| What you will do |
Output every record exactly and leave each picture out.

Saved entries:
>>>>>

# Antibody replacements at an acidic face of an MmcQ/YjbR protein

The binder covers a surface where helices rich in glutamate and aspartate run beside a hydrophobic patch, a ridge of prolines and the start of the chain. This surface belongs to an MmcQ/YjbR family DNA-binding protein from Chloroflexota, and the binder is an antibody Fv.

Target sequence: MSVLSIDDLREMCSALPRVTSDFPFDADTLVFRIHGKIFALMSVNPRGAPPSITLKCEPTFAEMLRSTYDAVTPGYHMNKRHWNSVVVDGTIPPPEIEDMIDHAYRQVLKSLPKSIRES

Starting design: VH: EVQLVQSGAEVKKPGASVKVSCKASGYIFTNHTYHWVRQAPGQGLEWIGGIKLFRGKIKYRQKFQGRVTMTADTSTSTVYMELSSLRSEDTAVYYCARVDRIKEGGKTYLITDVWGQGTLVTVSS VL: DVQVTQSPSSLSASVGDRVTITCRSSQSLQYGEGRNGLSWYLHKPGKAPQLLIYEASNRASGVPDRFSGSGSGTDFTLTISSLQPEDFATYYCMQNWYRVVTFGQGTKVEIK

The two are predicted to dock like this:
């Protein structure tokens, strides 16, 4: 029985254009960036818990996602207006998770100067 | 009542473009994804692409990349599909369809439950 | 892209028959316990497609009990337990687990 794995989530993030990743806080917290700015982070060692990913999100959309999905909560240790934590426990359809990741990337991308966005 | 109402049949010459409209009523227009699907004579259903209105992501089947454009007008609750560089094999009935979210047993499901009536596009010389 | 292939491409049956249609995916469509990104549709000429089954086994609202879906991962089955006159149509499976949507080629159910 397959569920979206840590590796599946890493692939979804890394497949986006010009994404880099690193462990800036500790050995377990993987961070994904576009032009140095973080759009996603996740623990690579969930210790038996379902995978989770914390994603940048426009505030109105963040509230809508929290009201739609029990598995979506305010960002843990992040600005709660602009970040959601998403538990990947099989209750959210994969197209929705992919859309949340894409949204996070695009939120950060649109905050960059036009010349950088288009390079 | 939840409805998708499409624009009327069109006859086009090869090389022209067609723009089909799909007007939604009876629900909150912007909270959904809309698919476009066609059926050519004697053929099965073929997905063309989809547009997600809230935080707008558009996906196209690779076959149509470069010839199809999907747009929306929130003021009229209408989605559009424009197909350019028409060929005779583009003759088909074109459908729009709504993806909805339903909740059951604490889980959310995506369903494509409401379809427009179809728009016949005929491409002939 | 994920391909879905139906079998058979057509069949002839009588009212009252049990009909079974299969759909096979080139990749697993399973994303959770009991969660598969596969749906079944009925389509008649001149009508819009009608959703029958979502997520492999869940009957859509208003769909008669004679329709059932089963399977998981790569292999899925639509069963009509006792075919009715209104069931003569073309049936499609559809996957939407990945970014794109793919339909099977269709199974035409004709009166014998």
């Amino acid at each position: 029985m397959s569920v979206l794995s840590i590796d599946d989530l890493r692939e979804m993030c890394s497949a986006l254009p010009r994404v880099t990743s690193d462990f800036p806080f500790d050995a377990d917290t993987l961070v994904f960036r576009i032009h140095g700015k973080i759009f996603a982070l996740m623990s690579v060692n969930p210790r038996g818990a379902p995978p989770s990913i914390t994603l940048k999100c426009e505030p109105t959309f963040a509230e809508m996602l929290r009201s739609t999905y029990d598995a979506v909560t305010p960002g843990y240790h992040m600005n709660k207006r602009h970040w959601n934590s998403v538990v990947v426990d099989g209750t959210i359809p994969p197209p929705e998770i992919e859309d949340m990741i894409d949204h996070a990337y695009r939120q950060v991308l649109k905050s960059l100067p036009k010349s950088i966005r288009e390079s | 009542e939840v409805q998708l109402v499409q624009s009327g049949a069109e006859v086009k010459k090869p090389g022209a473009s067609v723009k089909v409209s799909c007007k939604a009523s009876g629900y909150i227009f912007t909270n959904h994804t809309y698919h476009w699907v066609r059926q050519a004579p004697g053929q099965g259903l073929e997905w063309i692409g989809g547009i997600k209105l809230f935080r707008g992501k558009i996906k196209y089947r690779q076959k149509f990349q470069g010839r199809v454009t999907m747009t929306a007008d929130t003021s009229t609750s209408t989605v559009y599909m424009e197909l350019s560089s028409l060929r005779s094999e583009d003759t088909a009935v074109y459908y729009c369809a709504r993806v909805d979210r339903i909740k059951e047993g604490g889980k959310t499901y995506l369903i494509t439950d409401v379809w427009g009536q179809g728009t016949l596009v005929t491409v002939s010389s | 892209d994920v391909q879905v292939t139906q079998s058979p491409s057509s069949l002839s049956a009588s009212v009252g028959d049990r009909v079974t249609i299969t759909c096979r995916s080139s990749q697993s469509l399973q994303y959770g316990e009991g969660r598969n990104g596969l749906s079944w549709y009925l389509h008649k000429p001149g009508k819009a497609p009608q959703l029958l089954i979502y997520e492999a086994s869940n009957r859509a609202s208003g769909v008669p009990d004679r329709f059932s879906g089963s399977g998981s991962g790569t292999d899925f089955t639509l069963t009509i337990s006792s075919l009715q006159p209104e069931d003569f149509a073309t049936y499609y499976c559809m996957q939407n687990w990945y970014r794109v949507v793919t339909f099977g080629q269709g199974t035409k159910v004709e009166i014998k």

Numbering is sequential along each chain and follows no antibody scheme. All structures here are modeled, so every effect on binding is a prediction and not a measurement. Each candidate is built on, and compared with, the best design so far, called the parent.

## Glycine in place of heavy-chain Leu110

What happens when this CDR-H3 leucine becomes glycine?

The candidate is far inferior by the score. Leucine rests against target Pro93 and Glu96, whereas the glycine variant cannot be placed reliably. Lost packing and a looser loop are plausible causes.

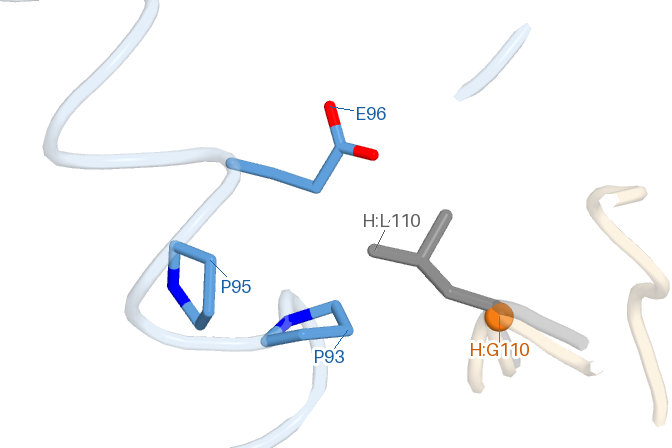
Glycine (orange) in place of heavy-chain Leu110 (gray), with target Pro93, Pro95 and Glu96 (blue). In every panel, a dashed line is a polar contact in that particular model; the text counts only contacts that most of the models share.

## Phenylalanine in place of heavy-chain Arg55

<<<<<

| Response to the task |
# Antibody replacements at an acidic face of an MmcQ/YjbR protein

The binder covers a surface where helices rich in glutamate and aspartate run beside a hydrophobic patch, a ridge of prolines and the start of the chain. This surface belongs to an MmcQ/YjbR family DNA-binding protein from Chloroflexota, and the binder is an antibody Fv.

Target sequence: MSVLSIDDLREMCSALPRVTSDFPFDADTLVFRIHGKIFALMSVNPRGAPPSITLKCEPTFAEMLRSTYDAVTPGYHMNKRHWNSVVVDGTIPPPEIEDMIDHAYRQVLKSLPKSIRES

Starting design: VH: EVQLVQSGAEVKKPGASVKVSCKASGYIFTNHTYHWVRQAPGQGLEWIGGIKLFRGKIKYRQKFQGRVTMTADTSTSTVYMELSSLRSEDTAVYYCARVDRIKEGGKTYLITDVWGQGTLVTVSS VL: DVQVTQSPSSLSASVGDRVTITCRSSQSLQYGEGRNGLSWYLHKPGKAPQLLIYEASNRASGVPDRFSGSGSGTDFTLTISSLQPEDFATYYCMQNWYRVVTFGQGTKVEIK

The two are predicted to dock like this:
């Protein structure tokens, strides 16, 4: 029985254009960036818990996602207006998770100067 | 009542473009994804692409990349599909369809439950 | 892209028959316990497609009990337990687990 794995989530993030990743806080917290700015982070060692990913999100959309999905909560240790934590426990359809990741990337991308966005 | 109402049949010459409209009523227009699907004579259903209105992501089947454009007008609750560089094999009935979210047993499901009536596009010389 | 292939491409049956249609995916469509990104549709000429089954086994609202879906991962089955006159149509499976949507080629159910 397959569920979206840590590796599946890493692939979804890394497949986006010009994404880099690193462990800036500790050995377990993987961070994904576009032009140095973080759009996603996740623990690579969930210790038996379902995978989770914390994603940048426009505030109105963040509230809508929290009201739609029990598995979506305010960002843990992040600005709660602009970040959601998403538990990947099989209750959210994969197209929705992919859309949340894409949204996070695009939120950060649109905050960059036009010349950088288009390079 | 939840409805998708499409624009009327069109006859086009090869090389022209067609723009089909799909007007939604009876629900909150912007909270959904809309698919476009066609059926050519004697053929099965073929997905063309989809547009997600809230935080707008558009996906196209690779076959149509470069010839199809999907747009929306929130003021009229209408989605559009424009197909350019028409060929005779583009003759088909074109459908729009709504993806909805339903909740059951604490889980959310995506369903494509409401379809427009179809728009016949005929491409002939 | 994920391909879905139906079998058979057509069949002839009588009212009252049990009909079974299969759909096979080139990749697993399973994303959770009991969660598969596969749906079944009925389509008649001149009508819009009608959703029958979502997520492999869940009957859509208003769909008669004679329709059932089963399977998981790569292999899925639509069963009509006792075919009715209104069931003569073309049936499609559809996957939407990945970014794109793919339909099977269709199974035409004709009166014998």
């Amino acid at each position: 029985m397959s569920v979206l794995s840590i590796d599946d989530l890493r692939e979804m993030c890394s497949a986006l254009p010009r994404v880099t990743s690193d462990f800036p806080f500790d050995a377990d917290t993987l961070v994904f960036r576009i032009h140095g700015k973080i759009f996603a982070l996740m623990s690579v060692n969930p210790r038996g818990a379902p995978p989770s990913i914390t994603l940048k999100c426009e505030p109105t959309f963040a509230e809508m996602l929290r009201s739609t999905y029990d598995a979506v909560t305010p960002g843990y240790h992040m600005n709660k207006r602009h970040w959601n934590s998403v538990v990947v426990d099989g209750t959210i359809p994969p197209p929705e998770i992919e859309d949340m990741i894409d949204h996070a990337y695009r939120q950060v991308l649109k905050s960059l100067p036009k010349s950088i966005r288009e390079s | 009542e939840v409805q998708l109402v499409q624009s009327g049949a069109e006859v086009k010459k090869p090389g022209a473009s067609v723009k089909v409209s799909c007007k939604a009523s009876g629900y909150i227009f912007t909270n959904h994804t809309y698919h476009w699907v066609r059926q050519a004579p004697g053929q099965g259903l073929e997905w063309i692409g989809g547009i997600k209105l809230f935080r707008g992501k558009i996906k196209y089947r690779q076959k149509f990349q470069g010839r199809v454009t999907m747009t929306a007008d929130t003021s009229t609750s209408t989605v559009y599909m424009e197909l350019s560089s028409l060929r005779s094999e583009d003759t088909a009935v074109y459908y729009c369809a709504r993806v909805d979210r339903i909740k059951e047993g604490g889980k959310t499901y995506l369903i494509t439950d409401v379809w427009g009536q179809g728009t016949l596009v005929t491409v002939s010389s | 892209d994920v391909q879905v292939t139906q079998s058979p491409s057509s069949l002839s049956a009588s009212v009252g028959d049990r009909v079974t249609i299969t759909c096979r995916s080139s990749q697993s469509l399973q994303y959770g316990e009991g969660r598969n990104g596969l749906s079944w549709y009925l389509h008649k000429p001149g009508k819009a497609p009608q959703l029958l089954i979502y997520e492999a086994s869940n009957r859509a609202s208003g769909v008669p009990d004679r329709f059932s879906g089963s399977g998981s991962g790569t292999d899925f089955t639509l069963t009509i337990s006792s075919l009715q006159p209104e069931d003569f149509a073309t049936y499609y499976c559809m996957q939407n687990w990945y970014r794109v949507v793919t339909f099977g080629q269709g199974t035409k159910v004709e009166i014998k």

Numbering is sequential along each chain and follows no antibody scheme. All structures here are modeled, so every effect on binding is a prediction and not a measurement. Each candidate is built on, and compared with, the best design so far, called the parent.

## Glycine in place of heavy-chain Leu110

What happens when this CDR-H3 leucine becomes glycine?

The candidate is far inferior by the score. Leucine rests against target Pro93 and Glu96, whereas the glycine variant cannot be placed reliably. Lost packing and a looser loop are plausible causes.

Glycine (orange) in place of heavy-chain Leu110 (gray), with target Pro93, Pro95 and Glu96 (blue). In every panel, a dashed line is a polar contact in that particular model; the text counts only contacts that most of the models share.

## Phenylalanine in place of heavy-chain Arg55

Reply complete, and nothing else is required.